Helps repair your skin
Amino acids are absolutely essential in growth – growing new skin cells. Particularly important for speeding up collagen and elastin production, the structural skin proteins. Higher levels of both can be seen in firmer and tighter skin.
The fatty acids in Acai ensure that your skin cell membrane is healthy. They also replenish your skin’s natural oils and so keep your skin moisturised.
How to find Acai
As Acai has a short shelf life, it’s quite difficult, even nearly impossible to find it fresh outside the Amazon. This is the reason why you only find it in its processed form: Freeze-dried powder, puree, or already processed into a tablet supplement.

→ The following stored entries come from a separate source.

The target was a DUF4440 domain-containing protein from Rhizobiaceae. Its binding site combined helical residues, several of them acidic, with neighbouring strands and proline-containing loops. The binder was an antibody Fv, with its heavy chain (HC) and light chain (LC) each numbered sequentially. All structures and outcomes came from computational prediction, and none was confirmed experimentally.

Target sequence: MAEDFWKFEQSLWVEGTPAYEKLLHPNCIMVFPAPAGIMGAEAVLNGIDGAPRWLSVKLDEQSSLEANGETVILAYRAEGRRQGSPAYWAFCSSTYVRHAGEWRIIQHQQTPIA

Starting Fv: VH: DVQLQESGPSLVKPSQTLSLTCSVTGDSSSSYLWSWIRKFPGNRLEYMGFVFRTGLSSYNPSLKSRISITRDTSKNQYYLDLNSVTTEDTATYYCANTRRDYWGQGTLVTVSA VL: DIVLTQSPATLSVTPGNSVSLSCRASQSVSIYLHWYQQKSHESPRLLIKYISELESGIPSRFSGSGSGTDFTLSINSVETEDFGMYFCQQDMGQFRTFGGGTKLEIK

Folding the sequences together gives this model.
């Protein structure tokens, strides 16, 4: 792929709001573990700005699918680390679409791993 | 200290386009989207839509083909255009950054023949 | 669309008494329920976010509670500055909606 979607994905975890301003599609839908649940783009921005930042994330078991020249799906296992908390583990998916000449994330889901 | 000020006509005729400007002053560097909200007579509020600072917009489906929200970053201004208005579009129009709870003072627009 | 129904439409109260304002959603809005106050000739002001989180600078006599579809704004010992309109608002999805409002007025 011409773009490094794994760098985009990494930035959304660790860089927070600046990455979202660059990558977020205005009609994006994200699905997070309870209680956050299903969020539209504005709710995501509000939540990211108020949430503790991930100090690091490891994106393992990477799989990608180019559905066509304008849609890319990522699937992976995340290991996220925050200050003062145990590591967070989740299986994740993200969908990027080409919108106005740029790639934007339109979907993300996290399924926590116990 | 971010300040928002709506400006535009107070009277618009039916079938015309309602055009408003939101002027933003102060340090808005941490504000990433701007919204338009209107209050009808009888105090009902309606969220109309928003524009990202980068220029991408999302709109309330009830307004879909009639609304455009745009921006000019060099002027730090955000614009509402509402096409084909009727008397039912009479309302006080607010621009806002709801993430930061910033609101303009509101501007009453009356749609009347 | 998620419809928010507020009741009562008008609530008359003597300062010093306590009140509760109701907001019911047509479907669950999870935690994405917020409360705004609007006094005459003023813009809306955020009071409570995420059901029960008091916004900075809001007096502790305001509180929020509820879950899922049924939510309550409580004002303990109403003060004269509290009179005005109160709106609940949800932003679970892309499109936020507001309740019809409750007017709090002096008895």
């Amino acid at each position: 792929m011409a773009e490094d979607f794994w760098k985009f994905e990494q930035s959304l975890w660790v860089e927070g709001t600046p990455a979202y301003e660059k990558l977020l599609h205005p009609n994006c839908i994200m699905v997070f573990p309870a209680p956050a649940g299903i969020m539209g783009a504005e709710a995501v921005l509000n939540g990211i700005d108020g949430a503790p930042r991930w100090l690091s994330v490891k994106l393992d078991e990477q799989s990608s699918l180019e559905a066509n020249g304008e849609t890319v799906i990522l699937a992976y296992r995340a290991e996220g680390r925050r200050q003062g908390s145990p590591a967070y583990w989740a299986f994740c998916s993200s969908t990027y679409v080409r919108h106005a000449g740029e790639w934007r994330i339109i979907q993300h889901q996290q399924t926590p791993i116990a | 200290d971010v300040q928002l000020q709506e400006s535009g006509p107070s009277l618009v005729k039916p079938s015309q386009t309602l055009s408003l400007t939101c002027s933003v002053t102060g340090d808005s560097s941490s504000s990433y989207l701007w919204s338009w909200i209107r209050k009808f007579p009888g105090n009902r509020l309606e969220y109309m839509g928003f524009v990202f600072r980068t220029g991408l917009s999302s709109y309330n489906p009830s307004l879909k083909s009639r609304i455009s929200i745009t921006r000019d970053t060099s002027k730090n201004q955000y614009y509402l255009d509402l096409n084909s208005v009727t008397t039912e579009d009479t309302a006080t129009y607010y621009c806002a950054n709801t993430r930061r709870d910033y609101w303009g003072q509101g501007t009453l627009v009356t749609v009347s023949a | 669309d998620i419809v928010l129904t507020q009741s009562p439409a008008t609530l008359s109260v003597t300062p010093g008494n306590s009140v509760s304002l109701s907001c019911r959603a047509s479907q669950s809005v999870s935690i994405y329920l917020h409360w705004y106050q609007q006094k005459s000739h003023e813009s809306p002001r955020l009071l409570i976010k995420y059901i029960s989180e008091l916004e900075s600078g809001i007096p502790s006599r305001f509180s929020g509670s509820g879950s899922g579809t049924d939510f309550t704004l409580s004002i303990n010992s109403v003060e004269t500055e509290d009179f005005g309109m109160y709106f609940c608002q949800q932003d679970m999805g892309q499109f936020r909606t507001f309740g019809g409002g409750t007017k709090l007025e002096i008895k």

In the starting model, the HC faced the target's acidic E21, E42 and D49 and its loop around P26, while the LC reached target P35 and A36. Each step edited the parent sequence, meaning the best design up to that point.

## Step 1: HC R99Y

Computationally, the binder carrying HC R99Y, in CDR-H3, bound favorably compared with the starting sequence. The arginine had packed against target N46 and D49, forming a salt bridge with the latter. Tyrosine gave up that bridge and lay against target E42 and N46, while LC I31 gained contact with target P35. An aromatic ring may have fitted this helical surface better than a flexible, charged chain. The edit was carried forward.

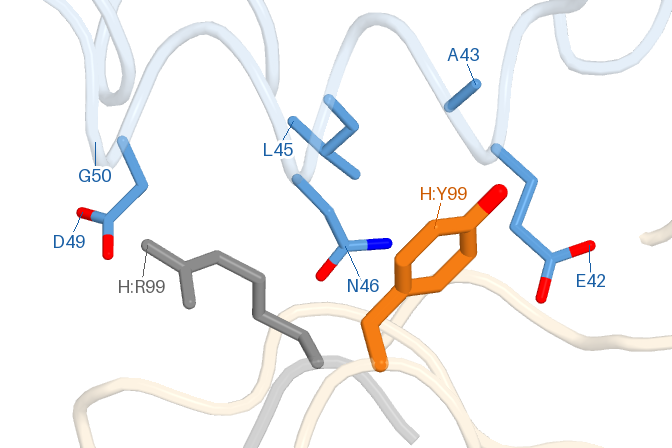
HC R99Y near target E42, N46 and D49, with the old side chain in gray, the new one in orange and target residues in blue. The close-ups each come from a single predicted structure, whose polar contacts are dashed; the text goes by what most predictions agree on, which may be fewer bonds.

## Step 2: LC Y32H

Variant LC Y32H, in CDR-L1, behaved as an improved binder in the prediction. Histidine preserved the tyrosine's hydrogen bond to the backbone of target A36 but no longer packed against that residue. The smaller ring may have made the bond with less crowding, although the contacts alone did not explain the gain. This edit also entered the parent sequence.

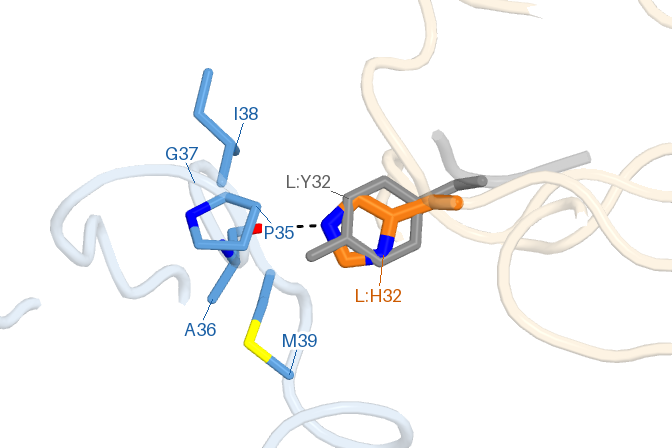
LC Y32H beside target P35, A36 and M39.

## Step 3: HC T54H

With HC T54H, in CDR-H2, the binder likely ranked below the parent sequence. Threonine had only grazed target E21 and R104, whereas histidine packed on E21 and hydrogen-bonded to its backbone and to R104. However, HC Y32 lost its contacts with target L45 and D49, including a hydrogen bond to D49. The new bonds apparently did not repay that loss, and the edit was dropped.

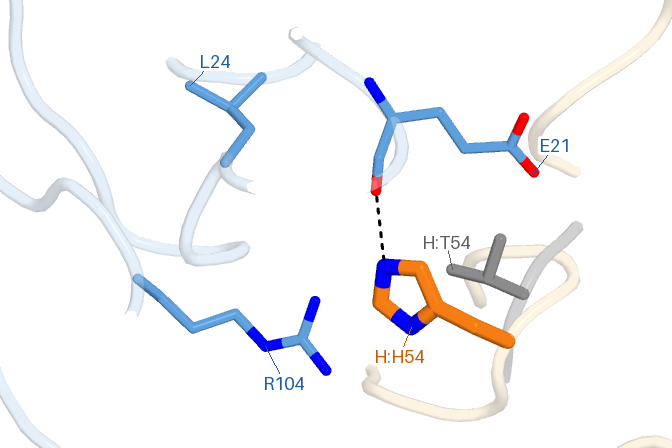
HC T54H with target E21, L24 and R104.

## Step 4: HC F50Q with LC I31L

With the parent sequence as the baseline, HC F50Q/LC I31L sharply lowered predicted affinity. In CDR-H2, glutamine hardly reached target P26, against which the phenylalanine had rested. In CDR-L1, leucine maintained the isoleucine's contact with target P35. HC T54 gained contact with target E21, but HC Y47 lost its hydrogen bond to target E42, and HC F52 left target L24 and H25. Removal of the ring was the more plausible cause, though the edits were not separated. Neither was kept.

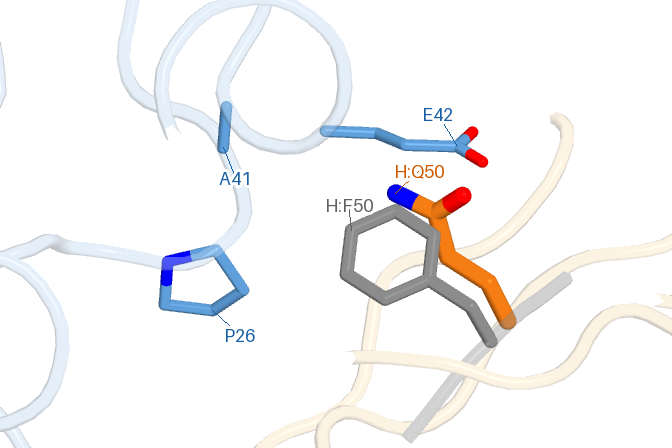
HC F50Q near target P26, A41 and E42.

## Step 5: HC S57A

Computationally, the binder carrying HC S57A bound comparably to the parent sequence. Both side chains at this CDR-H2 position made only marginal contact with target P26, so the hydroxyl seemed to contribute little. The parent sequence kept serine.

Remember how the Acai berry looks juicy but is almost entirely made up of the pit? A form of processing Acai is to make it into an oil. The oil is extracted from the seed of the Acai fruit. It’s rich in essential fatty acids, Omega 3, Omega 6, Omega 9, but doesn’t have anthocyanins (which are found in the skin).
Closing words
Acai berries are still highly coveted so that products formulated with Acai can eat into your pockets. Another option is to make your own DYI product that won’t make a hole in your pocket and you get to make something that caters to the needs of your skin.
I leave you with a mask that both lifts dark spots as well as acts as a photoshop filter and smooths out fine lines. You need
- 1 tablespoon fresh avocado
- 1 teaspoon Acai berry puree
- 1 teaspoon yogurt
Mix all well until you get a smooth paste. Apply it to your face and if you want neck and chest are. Relax for 10 minutes then rinse off.